## WHAT YOU NEED TO DO
Of the lines below, count those containing the word "light". Reply with the number alone.
[[ AVAILABLE RECORDS open ]]
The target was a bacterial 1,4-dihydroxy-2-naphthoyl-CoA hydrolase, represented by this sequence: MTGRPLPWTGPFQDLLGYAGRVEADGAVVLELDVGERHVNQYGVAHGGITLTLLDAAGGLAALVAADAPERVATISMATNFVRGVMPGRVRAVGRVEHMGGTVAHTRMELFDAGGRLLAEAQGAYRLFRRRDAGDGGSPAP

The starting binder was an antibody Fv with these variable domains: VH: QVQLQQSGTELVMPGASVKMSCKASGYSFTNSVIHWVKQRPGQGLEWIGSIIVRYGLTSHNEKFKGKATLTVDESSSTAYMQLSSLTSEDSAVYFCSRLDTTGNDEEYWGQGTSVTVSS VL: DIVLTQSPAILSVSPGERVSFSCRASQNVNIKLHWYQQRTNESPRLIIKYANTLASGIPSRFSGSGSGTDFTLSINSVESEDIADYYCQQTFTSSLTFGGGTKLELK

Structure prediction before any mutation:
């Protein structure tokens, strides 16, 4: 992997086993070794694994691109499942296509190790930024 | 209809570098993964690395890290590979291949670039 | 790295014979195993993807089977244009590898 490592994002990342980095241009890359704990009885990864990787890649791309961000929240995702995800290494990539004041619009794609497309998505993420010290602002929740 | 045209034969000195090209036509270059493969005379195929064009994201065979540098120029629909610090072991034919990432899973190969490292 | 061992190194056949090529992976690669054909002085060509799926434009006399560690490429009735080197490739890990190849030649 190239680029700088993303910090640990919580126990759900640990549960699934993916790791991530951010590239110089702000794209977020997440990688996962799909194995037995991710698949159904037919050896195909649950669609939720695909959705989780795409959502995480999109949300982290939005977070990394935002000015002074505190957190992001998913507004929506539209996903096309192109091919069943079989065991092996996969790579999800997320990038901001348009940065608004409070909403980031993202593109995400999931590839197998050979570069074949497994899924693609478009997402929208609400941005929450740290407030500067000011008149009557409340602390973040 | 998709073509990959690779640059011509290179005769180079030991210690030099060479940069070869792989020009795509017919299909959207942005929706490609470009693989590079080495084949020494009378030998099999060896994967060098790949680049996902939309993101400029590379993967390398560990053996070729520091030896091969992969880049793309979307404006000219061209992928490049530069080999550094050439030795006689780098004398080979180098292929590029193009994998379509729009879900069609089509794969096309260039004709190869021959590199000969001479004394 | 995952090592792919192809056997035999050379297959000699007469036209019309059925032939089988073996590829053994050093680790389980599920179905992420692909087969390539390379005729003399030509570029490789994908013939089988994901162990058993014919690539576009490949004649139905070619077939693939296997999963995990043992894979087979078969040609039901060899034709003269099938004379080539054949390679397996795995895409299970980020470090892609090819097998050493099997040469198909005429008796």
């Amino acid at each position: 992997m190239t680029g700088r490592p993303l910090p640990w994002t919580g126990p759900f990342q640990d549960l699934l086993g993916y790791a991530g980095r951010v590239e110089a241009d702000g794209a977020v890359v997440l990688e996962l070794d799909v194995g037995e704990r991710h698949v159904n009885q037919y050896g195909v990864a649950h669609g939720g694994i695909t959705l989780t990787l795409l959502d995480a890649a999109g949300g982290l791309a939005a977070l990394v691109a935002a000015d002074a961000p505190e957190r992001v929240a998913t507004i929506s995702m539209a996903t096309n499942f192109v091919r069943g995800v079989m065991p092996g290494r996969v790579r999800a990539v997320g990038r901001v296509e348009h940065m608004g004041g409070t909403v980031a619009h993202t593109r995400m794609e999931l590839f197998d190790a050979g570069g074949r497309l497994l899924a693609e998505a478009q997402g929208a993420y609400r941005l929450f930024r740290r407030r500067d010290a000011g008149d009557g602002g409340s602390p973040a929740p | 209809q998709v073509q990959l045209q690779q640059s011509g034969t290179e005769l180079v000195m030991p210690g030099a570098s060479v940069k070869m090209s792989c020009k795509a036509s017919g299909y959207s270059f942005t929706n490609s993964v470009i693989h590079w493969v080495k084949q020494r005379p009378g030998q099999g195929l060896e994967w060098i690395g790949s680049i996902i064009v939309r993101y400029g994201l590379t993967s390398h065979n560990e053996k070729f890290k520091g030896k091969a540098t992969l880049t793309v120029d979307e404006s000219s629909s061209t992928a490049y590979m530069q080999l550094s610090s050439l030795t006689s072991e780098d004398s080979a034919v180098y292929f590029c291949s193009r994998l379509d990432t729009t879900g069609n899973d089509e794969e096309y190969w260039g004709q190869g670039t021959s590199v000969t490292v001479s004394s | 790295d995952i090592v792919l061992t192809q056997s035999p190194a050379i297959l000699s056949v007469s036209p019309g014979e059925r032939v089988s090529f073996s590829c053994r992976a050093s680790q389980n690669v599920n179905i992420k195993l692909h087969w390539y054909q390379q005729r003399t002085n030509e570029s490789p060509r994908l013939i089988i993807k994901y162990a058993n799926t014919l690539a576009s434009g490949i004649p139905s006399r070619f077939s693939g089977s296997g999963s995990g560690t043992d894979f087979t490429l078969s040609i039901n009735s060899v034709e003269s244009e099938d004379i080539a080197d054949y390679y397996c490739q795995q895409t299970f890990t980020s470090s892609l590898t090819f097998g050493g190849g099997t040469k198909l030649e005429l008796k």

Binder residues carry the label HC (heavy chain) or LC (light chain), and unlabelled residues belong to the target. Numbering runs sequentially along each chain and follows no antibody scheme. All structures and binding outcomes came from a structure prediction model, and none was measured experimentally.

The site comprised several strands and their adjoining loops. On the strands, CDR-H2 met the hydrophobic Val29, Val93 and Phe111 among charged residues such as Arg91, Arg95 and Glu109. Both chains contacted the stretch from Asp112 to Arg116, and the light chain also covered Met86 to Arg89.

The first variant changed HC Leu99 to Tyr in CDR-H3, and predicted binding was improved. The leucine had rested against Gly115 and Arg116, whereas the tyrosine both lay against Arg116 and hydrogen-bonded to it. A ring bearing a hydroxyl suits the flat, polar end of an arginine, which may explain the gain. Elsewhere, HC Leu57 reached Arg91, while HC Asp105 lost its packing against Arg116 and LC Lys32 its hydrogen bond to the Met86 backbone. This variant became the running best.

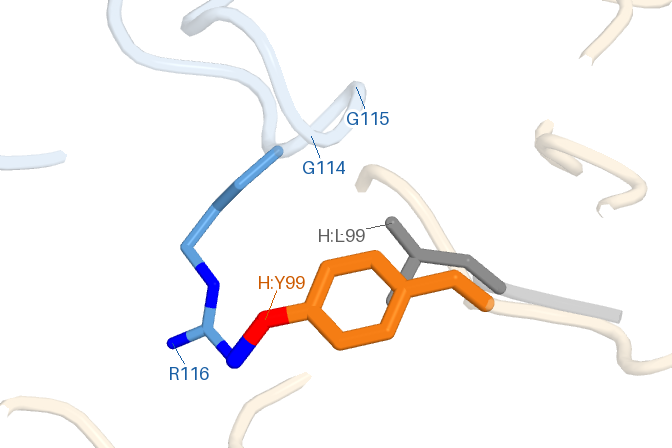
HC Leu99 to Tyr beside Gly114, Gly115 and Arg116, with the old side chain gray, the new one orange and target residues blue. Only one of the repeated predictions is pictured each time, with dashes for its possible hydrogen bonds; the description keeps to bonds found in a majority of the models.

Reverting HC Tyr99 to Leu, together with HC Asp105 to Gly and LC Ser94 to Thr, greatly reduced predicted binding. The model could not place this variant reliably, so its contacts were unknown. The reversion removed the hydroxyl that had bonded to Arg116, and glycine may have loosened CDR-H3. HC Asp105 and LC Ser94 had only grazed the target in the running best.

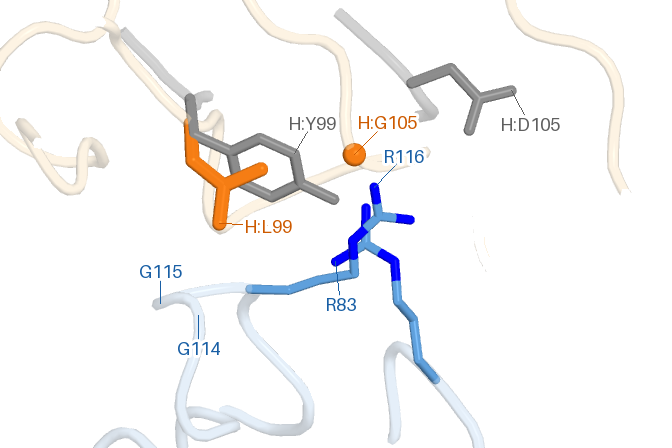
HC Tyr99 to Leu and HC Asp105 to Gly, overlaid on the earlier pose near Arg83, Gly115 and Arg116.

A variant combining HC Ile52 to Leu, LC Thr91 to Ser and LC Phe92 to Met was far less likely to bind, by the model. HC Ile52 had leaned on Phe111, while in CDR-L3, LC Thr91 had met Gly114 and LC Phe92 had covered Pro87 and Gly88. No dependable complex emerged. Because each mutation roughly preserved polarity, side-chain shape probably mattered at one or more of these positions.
[[ AVAILABLE RECORDS closed ]]
## EXERCISE RESPONSE
2